Handling of blob in JPA and JDBC
- Staff Curator
- Java
- 15 Feb, 2020
- 19 Feb, 2020
- 2 min read
You can store large JSON/String objects in RDBMS with blob. Oracle DB recommends blob for storing JSON objects. In this article, we’ll learn it how to handle it using JPA.
Hibernate supports blob type without requiring any converter. However, Eclipselink requires converter to use it. You can use following converters for eclipselink that converts String to byte[] while saving and byte[] to String while reading.
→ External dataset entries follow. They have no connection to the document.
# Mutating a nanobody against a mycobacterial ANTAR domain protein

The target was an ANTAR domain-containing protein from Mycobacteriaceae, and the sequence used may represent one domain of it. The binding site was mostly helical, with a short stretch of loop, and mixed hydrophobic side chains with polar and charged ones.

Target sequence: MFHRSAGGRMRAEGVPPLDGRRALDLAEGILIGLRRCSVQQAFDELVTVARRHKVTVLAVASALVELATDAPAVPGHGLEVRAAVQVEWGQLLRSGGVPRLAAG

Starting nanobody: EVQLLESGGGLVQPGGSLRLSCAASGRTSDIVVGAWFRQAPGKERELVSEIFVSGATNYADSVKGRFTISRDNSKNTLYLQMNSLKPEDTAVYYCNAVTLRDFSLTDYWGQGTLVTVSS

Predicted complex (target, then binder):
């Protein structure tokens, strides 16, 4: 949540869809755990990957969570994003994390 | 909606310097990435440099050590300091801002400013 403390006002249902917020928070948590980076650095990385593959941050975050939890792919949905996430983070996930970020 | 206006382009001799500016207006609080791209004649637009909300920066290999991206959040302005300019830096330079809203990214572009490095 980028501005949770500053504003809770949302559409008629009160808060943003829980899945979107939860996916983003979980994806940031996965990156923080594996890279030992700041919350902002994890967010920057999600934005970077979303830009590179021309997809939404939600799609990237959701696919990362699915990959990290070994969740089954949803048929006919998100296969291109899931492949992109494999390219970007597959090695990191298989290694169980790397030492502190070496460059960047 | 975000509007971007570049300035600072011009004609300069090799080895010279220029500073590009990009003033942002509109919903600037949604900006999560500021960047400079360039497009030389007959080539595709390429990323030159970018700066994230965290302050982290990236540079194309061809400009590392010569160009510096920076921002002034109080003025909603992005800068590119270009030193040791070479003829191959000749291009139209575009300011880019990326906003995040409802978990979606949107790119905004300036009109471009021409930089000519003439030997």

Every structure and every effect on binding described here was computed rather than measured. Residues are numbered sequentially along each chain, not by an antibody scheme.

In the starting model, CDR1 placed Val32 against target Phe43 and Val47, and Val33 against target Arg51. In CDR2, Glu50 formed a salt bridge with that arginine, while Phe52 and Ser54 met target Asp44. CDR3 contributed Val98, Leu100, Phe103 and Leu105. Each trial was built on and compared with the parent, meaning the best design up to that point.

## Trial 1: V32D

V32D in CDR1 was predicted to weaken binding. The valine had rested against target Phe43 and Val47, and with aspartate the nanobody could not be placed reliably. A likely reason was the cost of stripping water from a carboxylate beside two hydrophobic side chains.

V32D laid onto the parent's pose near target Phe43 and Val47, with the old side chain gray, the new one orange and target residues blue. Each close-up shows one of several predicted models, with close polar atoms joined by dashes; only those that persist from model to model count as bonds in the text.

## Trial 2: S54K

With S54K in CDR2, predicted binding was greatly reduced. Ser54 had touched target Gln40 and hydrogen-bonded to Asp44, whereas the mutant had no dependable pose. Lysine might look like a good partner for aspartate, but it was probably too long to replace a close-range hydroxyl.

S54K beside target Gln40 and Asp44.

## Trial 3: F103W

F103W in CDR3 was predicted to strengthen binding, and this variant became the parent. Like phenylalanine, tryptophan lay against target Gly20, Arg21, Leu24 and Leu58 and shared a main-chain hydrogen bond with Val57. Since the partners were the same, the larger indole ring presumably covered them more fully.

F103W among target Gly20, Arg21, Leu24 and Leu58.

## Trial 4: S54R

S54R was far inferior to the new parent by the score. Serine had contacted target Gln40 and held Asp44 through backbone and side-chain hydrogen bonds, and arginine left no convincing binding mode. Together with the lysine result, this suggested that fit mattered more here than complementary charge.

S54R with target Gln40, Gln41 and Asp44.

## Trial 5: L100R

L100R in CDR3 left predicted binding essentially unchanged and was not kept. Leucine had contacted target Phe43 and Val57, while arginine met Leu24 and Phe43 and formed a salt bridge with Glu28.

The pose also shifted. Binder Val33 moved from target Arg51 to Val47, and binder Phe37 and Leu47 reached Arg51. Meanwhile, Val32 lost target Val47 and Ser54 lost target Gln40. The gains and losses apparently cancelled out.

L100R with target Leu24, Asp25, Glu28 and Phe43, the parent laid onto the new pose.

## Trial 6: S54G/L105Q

@Converter(autoApply = false)
public class StringToByteArrayConverter implements AttributeConverter<String, byte[]> {
@Override
public byte[] convertToDatabaseColumn(String value) {
if (Objects.isNull(value)) {
return null;
}
return value.getBytes(StandardCharsets.UTF_8);
}
@Override
public String convertToEntityAttribute(byte[] value) {
return new String(value, StandardCharsets.UTF_8);
}
}
Then, you can define your entity column using the following way, which will allow to use above defined converter that would convert the String to byte[] while saving and vice-versa while reading.
public class Entity {
...
@Convert(converter = StringToByteArrayConverter.class)
@Column(name = "JSON_OBJ")
private String jsonObj;
}
Here, we are using
autoApply=false, that would perform the conversion only when it is marked. Else, it will convert allstringtobyte[]while saving.
Native query support
You may want to use native query to select the JSON objects in some cases. Here, you can make use of Jackson to perform the conversion for you.
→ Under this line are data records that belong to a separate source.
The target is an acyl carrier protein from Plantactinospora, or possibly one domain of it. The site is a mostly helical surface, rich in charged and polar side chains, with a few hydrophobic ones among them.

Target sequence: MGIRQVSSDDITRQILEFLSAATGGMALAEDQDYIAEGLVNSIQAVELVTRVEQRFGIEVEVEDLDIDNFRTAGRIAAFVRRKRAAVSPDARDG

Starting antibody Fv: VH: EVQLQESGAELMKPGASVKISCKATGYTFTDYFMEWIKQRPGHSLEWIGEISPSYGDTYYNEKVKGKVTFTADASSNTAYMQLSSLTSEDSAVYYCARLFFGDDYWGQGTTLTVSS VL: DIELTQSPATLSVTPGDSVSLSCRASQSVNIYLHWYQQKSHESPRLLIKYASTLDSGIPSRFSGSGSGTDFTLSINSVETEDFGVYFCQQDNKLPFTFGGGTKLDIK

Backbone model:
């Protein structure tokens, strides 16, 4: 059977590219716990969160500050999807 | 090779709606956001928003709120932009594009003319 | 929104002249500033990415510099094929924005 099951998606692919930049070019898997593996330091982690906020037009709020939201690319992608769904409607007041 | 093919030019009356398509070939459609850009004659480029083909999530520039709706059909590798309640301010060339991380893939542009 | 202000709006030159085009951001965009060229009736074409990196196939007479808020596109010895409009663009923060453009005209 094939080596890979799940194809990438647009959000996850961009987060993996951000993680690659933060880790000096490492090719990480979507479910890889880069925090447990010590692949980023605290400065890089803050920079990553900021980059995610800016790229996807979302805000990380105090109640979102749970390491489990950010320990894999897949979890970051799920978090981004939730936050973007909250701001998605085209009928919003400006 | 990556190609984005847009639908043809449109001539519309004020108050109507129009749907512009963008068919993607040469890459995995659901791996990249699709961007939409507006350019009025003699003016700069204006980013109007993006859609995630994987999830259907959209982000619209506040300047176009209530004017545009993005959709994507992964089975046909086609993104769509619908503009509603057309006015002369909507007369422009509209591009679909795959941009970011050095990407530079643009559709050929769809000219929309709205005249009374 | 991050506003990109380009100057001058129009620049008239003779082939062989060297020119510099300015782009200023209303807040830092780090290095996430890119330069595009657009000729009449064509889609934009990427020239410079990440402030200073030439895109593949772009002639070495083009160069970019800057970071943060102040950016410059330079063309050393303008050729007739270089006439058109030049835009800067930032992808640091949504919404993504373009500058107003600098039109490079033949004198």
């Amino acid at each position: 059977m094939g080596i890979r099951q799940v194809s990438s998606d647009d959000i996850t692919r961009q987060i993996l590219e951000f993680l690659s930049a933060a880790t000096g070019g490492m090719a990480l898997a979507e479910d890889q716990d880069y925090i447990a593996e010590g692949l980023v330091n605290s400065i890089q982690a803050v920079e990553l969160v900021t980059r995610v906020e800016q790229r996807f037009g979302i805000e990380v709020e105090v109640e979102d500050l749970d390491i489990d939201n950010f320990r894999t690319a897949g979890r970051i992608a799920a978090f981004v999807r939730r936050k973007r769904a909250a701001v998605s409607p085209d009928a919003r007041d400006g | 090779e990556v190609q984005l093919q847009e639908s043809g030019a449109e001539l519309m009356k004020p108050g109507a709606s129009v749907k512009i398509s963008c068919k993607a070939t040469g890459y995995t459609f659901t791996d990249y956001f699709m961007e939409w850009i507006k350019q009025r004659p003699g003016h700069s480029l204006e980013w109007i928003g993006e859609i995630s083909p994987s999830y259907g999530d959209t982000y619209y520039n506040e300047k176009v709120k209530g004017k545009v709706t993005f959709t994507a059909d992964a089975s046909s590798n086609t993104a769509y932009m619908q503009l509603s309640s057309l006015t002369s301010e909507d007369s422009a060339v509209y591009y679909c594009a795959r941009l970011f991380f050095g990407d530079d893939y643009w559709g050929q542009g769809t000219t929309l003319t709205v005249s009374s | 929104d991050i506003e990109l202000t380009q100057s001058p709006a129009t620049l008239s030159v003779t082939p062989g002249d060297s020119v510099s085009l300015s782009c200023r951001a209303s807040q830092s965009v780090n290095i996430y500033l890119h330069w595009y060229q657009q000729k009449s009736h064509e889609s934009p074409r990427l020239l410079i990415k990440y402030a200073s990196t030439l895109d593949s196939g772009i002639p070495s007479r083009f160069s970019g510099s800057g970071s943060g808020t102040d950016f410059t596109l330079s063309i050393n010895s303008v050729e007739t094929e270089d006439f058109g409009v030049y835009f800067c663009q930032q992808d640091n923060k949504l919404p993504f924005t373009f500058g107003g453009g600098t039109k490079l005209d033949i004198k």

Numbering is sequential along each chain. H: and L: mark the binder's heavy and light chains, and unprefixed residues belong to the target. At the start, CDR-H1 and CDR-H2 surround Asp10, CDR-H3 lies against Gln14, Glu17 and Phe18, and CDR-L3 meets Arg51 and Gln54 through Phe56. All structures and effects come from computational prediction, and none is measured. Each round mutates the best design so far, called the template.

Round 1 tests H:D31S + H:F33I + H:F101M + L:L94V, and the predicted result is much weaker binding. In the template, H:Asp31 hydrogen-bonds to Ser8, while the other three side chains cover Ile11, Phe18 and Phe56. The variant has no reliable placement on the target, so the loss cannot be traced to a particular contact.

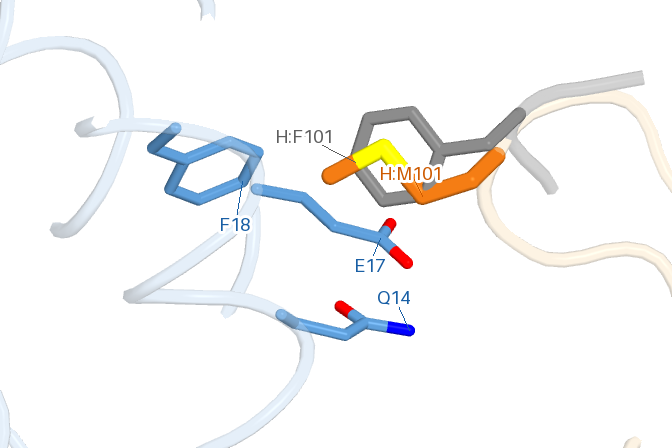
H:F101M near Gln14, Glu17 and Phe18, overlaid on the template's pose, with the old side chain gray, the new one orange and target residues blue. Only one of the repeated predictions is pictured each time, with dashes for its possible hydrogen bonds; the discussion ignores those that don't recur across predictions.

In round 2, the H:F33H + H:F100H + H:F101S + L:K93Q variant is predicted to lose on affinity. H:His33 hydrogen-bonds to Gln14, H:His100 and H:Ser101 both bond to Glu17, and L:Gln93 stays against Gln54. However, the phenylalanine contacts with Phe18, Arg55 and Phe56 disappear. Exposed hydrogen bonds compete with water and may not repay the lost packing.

Query q = entityManager.createNativeQuery("SELECT json_obj FROM entity");
List<byte[]> list = q.getResultList();
List<CustomModel> modelList = Collections.EMPTY_LIST;
if (Objects.nonNull(list) && !list.isEmpty()) {
List<JsonNode> jsonList = new ArrayList<>(list.size());
// thread safe immutable reader
final ObjectReader reader = objectMapper.reader();
list.forEach(i -> {
// use exception handler
jsonList.add(reader.readTree(new ByteArrayInputStream(i)));
});
modelList = objectMapper.convertValue(jsonList,
new TypeReference<List<CustomerModel>>() {
});
}
return modelList;
Here, objectMapper is an instance of ObjectMapper class.
Similarly, you can create using following code:
JsonNode jsonNode = objectMapper.createObjectNode();
// add code to write JSON/string to JSON node
// immutable writer with thread safe write
final ObjectWriter writer = om.writer();
final byte[] bytes = writer.writeValueAsBytes(jsonNode);
JDBC
For fetching from DB
try (InputStream reader = rs.getBinaryStream("json_obj")) {
// IOUtils is from apache commons-io
if (reader != null) String jsonData = new String(IOUtils.toByteArray(reader), StandardCharsets.UTF_8));
...
For writing to DB
preparedStatement = connection.prepareStatement(query).unwrap(OraclePreparedStatement.class);
// Here objValue is your model
final byte[] valArray = objectMapper.writeValueAsString(objValue).getBytes(StandardCharsets.UTF_8);
final Blob blob = ps.getConnection().createBlob();
blob.setBytes(1, valArray);
preparedStatement.setBlob(idx, blob);
// You must free the blob using blob.free() and release all resources.